Nobody noticed when the woman gave up hope and left. And nobody noticed, as the dark set in, that Mr Toby Erickson was still at sea. This is a busy place at night. Chef had more than fifty
covers to cook for. And all the hotel’s rooms were booked.
Next morning, the boatman went out in the launch with our manager to bring the body in. It was a little choppier, a better day for catching fish. Our guest was still sitting midships, stiff as
wood. He’d caught his tad that night, but hadn’t had the chance to play it in and lift it off the hook. An open bottle had spilled beer onto the deck. What remained of the
‘Gourmet Picnic Lunch for Anglers’ was being picked clean by gulls. The rescue flare had been unpacked from its holdings but had not been fired. There was evidence – again picked
clean by gulls – of vomiting. It seemed his death had not been swift.

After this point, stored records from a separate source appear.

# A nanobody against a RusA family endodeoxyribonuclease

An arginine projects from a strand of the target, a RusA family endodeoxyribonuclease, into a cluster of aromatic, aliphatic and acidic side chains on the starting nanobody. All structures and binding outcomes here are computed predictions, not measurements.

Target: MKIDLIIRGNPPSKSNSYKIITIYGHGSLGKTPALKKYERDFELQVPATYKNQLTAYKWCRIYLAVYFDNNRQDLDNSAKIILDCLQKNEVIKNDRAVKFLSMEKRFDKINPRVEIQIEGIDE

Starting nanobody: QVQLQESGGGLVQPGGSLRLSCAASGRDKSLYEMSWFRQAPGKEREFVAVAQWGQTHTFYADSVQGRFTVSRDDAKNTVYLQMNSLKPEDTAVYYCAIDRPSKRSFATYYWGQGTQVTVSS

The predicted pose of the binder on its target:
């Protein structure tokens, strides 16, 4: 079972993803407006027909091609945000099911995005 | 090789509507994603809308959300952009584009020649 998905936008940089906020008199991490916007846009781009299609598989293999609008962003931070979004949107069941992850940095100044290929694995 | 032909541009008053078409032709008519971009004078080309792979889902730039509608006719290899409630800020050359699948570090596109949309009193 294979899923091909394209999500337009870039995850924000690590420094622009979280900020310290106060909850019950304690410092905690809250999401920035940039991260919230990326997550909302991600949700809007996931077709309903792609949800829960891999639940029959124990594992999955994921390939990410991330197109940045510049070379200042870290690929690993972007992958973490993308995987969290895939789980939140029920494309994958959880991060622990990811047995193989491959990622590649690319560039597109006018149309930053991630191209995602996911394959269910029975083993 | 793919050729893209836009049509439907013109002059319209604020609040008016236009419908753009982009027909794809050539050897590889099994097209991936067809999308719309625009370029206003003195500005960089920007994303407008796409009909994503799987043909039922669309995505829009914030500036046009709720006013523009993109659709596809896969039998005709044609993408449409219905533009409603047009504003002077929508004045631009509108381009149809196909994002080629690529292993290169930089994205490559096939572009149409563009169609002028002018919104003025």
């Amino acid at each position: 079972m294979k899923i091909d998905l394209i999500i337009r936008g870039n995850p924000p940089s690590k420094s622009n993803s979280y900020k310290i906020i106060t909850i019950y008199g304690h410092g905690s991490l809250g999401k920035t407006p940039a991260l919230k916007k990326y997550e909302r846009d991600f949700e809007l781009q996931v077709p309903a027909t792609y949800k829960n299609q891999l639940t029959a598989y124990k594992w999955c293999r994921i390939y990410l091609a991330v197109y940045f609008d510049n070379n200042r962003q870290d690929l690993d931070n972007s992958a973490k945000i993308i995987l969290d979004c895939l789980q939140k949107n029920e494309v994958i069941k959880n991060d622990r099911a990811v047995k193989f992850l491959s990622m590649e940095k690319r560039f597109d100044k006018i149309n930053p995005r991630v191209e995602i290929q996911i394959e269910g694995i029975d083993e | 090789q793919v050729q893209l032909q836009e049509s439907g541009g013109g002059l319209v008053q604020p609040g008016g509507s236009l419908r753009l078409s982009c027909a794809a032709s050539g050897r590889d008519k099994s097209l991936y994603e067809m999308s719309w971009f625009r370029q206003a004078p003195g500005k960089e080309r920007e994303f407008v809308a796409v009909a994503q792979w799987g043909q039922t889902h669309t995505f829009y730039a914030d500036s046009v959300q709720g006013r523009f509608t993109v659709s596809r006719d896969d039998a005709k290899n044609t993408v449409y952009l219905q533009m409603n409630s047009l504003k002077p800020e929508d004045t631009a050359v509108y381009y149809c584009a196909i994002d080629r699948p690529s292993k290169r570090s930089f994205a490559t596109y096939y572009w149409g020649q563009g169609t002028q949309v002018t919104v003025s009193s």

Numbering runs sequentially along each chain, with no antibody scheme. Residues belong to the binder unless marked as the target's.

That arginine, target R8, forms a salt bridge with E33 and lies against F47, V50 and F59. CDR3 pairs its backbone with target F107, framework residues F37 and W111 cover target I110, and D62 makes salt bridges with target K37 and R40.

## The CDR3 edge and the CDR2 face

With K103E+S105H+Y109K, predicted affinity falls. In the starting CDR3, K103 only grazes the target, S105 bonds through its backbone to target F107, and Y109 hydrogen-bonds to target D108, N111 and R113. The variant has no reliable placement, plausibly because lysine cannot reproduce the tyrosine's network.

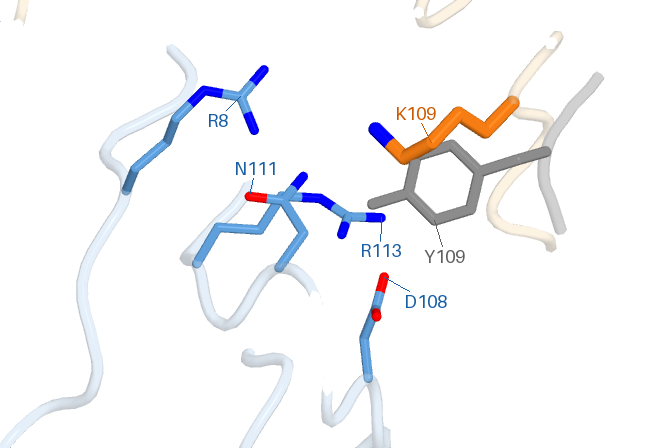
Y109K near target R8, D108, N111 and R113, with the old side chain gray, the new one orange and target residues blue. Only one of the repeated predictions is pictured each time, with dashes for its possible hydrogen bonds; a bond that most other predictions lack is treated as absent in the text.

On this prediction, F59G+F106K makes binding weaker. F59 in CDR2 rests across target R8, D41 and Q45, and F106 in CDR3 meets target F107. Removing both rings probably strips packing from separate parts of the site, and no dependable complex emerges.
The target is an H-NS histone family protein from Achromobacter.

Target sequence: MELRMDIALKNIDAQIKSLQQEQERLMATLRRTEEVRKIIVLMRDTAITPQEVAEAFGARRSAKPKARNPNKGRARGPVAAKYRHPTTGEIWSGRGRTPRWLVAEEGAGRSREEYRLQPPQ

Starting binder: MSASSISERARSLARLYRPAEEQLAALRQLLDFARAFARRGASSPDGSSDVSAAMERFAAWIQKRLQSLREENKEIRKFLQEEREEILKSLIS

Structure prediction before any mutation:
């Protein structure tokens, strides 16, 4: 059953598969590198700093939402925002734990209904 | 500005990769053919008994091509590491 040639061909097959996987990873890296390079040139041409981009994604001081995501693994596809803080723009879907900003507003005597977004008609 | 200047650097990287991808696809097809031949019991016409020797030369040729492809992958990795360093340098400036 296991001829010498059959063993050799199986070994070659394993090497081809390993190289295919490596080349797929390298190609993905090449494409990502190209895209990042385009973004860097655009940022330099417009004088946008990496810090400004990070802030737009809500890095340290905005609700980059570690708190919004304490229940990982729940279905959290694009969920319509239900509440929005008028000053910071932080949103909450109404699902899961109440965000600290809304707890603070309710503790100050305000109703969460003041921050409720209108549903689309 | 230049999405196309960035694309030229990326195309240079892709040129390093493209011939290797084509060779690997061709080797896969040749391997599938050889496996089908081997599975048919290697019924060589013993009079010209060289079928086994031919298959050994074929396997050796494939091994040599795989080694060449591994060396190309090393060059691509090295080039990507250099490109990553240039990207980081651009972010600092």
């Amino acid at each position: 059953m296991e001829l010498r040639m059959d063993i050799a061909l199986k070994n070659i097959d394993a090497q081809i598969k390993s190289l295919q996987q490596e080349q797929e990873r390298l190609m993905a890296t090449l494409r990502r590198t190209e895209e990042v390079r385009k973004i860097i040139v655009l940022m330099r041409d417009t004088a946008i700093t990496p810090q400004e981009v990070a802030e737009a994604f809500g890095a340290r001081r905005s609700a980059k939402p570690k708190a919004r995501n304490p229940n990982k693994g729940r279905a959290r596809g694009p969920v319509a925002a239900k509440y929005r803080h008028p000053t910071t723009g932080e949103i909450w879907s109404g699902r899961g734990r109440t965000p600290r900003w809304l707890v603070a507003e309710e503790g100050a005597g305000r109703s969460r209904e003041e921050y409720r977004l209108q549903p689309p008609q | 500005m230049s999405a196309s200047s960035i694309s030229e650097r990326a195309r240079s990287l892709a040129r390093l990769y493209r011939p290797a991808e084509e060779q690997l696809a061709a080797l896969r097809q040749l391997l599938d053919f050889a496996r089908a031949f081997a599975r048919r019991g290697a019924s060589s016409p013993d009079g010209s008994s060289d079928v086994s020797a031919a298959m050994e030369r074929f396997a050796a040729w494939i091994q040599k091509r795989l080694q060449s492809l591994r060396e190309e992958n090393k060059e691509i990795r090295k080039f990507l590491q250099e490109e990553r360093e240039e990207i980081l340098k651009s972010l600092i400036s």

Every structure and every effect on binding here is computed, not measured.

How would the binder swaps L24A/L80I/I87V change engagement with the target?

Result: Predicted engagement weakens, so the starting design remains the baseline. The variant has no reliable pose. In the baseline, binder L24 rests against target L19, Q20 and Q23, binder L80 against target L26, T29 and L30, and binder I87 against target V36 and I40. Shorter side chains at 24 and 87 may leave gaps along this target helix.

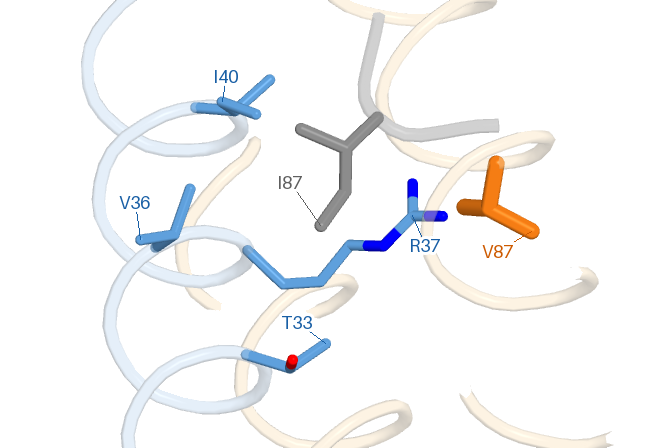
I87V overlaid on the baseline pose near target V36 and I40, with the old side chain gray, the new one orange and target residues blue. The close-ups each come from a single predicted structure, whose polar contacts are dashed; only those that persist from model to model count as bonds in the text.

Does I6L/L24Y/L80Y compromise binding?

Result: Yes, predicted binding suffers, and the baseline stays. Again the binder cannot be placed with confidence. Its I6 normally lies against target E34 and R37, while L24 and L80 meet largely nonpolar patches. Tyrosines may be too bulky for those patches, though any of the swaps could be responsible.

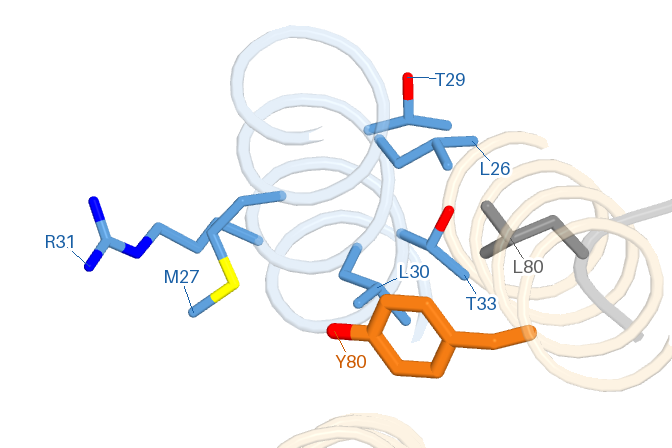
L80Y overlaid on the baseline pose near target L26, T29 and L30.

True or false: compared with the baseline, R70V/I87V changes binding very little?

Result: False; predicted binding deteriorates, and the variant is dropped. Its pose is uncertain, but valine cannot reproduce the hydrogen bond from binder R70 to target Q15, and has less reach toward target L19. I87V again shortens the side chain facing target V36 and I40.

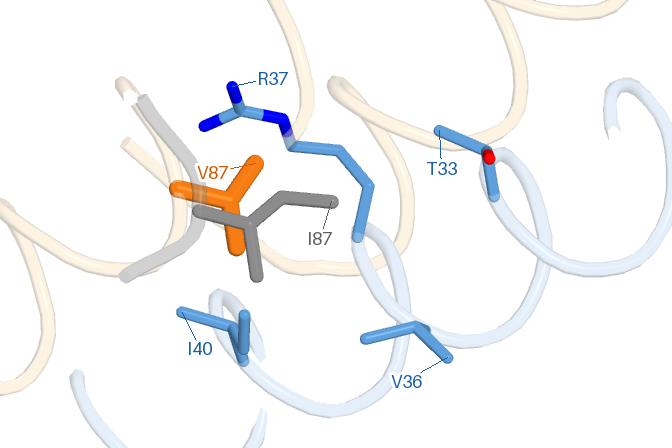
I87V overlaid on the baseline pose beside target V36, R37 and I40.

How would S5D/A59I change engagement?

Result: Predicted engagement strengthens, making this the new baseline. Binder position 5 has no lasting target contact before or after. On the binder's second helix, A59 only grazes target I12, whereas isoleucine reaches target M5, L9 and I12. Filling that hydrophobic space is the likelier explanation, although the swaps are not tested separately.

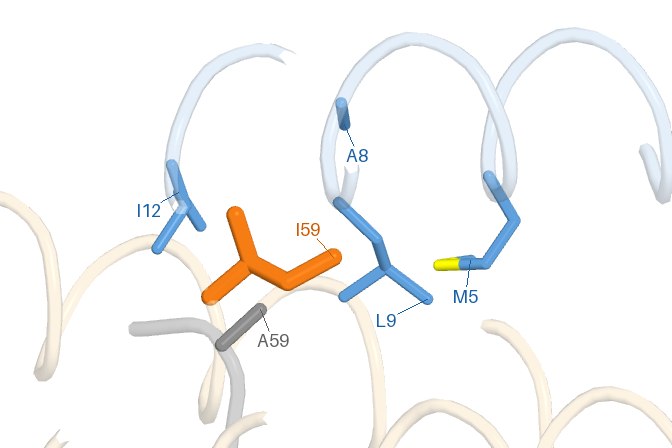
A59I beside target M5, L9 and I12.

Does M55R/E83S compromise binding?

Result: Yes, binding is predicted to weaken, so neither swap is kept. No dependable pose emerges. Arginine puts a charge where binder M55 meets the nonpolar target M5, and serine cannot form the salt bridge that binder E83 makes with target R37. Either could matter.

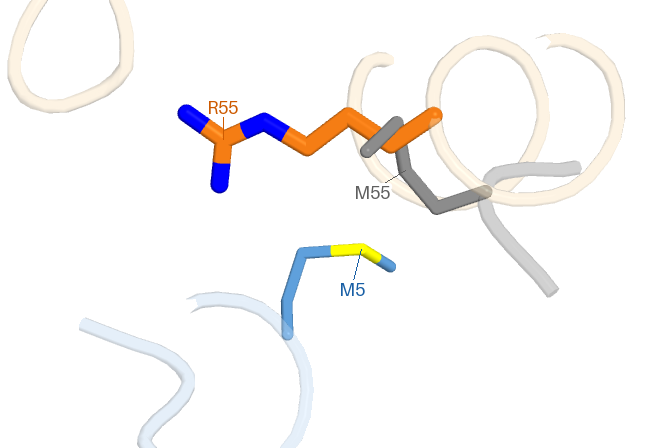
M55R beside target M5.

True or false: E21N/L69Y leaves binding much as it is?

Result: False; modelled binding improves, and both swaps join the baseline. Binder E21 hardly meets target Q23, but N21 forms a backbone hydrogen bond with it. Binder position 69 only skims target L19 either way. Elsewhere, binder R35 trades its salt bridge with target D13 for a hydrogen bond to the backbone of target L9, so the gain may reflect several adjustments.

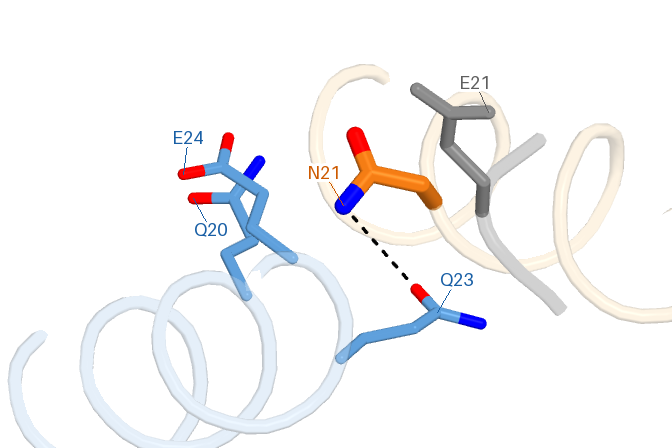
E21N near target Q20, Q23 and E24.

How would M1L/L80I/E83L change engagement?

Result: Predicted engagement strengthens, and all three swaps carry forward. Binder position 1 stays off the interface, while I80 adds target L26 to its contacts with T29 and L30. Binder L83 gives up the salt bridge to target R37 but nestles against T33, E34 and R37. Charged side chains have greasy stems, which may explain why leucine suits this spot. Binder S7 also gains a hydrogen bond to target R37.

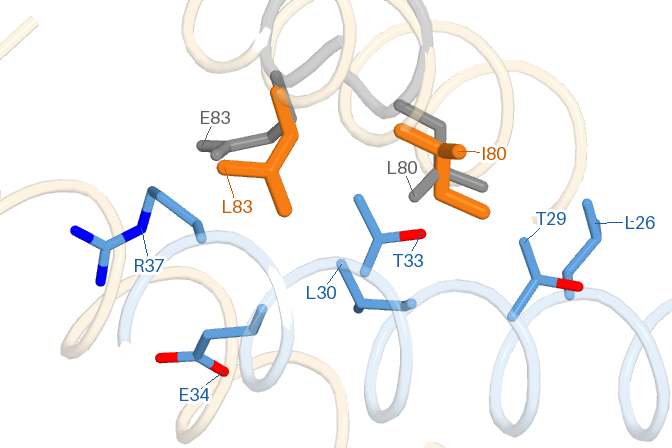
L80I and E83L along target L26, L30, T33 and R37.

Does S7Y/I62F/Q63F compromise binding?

We guessed – incorrectly – he’d had a heart attack or stroke.
We have a protocol: a hotel has at least one death a year. There is a laundry room which can be used for corpses. They had to dislocate his shoulder blade to get the buoyancy suit off so that he
was presentable. His face was yellow. Like the suit. The police were called. Somebody phoned the contact number that he’d written in the register to give the sad news to the stranger at the
other end.
H
OW DID HE DIE
? Just when? There are no documents to say. But once the magistrates had finished their reports, and diagnostic tests had been returned
from the laboratories, the agent of his death was named. The culprit was a home-baked mini-pastry, which chef had filled with country-canned asparagus. Low-acid vegetables that have been canned by
amateurs at room temperature, it seems, are rich in vitamins and poisons. Under such conditions poisons multiply. Here is the Chemical Analysis, which shows that Mr Erickson’s mini-pastry
– and the remaining contents of the can – was rich enough in the neuro-toxin
Clostridium botulinum
to slay a team of horses. He would have found his vision blurred at first.
He’d be dry-mouthed, a little weak. Nothing to panic about. He’d blame it on the gently rocking boat. He might have dozed and, when he woke, felt stiff and rheumatoid – first
signs of his paralysis, the clamping of his lungs, his loss of reflex and the wrenching pain. If only chef had made another fifty little pies, he could have put a corpse in every room.